Records supplied Start Marker
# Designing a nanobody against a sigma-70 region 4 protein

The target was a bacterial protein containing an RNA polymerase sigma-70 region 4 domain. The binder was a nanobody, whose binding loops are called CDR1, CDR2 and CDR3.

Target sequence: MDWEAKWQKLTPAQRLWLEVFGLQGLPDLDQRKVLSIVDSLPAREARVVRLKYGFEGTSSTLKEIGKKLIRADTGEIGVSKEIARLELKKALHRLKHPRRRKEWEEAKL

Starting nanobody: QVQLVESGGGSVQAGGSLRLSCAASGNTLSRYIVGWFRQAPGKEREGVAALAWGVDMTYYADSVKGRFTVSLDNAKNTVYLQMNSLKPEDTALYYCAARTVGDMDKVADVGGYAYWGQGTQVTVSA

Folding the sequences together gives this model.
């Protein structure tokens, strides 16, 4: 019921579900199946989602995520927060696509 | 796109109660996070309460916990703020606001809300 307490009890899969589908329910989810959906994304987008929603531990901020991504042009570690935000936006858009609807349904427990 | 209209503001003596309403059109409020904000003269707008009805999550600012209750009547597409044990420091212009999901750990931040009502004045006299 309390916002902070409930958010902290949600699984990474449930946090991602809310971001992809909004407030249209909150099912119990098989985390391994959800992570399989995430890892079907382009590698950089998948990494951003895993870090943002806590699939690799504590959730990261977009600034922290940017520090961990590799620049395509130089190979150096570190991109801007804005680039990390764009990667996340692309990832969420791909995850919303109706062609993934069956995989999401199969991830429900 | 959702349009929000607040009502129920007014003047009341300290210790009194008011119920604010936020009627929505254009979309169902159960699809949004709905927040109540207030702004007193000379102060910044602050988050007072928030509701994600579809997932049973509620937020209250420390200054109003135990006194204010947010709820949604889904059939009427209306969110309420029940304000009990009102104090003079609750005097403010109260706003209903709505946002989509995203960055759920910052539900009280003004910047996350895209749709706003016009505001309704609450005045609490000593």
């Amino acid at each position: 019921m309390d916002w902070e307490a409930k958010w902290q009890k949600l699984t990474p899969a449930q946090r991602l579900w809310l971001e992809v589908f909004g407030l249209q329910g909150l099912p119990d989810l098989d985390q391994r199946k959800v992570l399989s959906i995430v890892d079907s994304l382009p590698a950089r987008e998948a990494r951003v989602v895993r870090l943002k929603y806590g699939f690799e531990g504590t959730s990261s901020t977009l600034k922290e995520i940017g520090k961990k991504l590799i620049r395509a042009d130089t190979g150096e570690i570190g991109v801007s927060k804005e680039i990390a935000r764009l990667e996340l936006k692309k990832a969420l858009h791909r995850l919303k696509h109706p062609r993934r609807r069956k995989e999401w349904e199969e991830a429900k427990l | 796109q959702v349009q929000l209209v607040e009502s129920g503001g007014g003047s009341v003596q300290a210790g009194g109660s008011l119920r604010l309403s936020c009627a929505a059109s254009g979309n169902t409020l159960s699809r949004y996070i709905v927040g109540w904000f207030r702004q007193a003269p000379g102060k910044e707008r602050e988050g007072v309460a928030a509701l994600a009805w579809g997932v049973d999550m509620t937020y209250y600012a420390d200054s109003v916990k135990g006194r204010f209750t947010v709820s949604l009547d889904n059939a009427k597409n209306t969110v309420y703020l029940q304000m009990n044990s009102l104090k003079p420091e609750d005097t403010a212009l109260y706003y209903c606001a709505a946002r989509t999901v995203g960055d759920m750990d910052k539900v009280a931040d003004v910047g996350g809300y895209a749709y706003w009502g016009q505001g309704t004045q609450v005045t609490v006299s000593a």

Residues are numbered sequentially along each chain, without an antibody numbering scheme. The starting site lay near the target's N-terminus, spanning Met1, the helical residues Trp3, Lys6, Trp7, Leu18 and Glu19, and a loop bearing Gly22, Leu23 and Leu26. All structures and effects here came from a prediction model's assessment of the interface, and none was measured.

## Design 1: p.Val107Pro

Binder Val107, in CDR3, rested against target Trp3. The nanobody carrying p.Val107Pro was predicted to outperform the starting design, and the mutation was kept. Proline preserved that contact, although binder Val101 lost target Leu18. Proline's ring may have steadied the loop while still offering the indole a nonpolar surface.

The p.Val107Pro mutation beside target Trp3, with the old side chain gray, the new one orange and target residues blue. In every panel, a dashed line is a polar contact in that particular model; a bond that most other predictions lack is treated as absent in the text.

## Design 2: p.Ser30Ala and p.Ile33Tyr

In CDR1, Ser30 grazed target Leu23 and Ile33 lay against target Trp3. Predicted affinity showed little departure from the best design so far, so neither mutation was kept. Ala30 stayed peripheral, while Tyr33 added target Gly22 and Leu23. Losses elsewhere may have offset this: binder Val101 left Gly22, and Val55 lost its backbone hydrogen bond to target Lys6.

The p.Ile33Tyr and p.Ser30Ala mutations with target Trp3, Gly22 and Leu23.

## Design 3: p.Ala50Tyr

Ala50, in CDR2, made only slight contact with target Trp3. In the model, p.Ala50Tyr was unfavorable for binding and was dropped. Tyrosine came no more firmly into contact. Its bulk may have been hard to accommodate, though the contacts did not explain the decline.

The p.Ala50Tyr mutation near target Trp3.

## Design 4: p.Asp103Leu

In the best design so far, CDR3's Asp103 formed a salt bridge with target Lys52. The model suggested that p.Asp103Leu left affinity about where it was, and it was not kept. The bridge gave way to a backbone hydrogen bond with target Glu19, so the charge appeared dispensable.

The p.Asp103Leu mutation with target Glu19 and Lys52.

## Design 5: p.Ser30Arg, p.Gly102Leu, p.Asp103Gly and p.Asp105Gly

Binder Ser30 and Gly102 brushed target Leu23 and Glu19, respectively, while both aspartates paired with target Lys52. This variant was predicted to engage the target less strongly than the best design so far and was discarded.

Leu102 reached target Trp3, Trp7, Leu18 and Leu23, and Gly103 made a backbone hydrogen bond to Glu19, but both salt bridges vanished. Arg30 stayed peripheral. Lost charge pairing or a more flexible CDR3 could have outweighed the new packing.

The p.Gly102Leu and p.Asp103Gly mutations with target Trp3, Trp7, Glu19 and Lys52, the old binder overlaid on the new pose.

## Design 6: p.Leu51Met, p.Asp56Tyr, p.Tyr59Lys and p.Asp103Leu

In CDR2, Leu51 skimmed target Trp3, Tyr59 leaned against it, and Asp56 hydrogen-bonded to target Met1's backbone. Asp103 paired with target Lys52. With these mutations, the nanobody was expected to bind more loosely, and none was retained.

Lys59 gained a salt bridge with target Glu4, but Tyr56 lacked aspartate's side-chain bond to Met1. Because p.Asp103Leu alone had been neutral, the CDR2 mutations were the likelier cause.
Records supplied End Marker
» **What the task requires**
Beginning at the line with "The p.Ala50Tyr mutation near target Trp3." and ending at the line with "## Design 5: p.Ser30Arg, p.Gly102Leu, p.Asp103Gly", reproduce each line of the data above exactly, and add no other lines.

» **Result for this exercise**
The p.Ala50Tyr mutation near target Trp3.

## Design 4: p.Asp103Leu

In the best design so far, CDR3's Asp103 formed a salt bridge with target Lys52. The model suggested that p.Asp103Leu left affinity about where it was, and it was not kept. The bridge gave way to a backbone hydrogen bond with target Glu19, so the charge appeared dispensable.

The p.Asp103Leu mutation with target Glu19 and Lys52.

## Design 5: p.Ser30Arg, p.Gly102Leu, p.Asp103Gly and p.Asp105Gly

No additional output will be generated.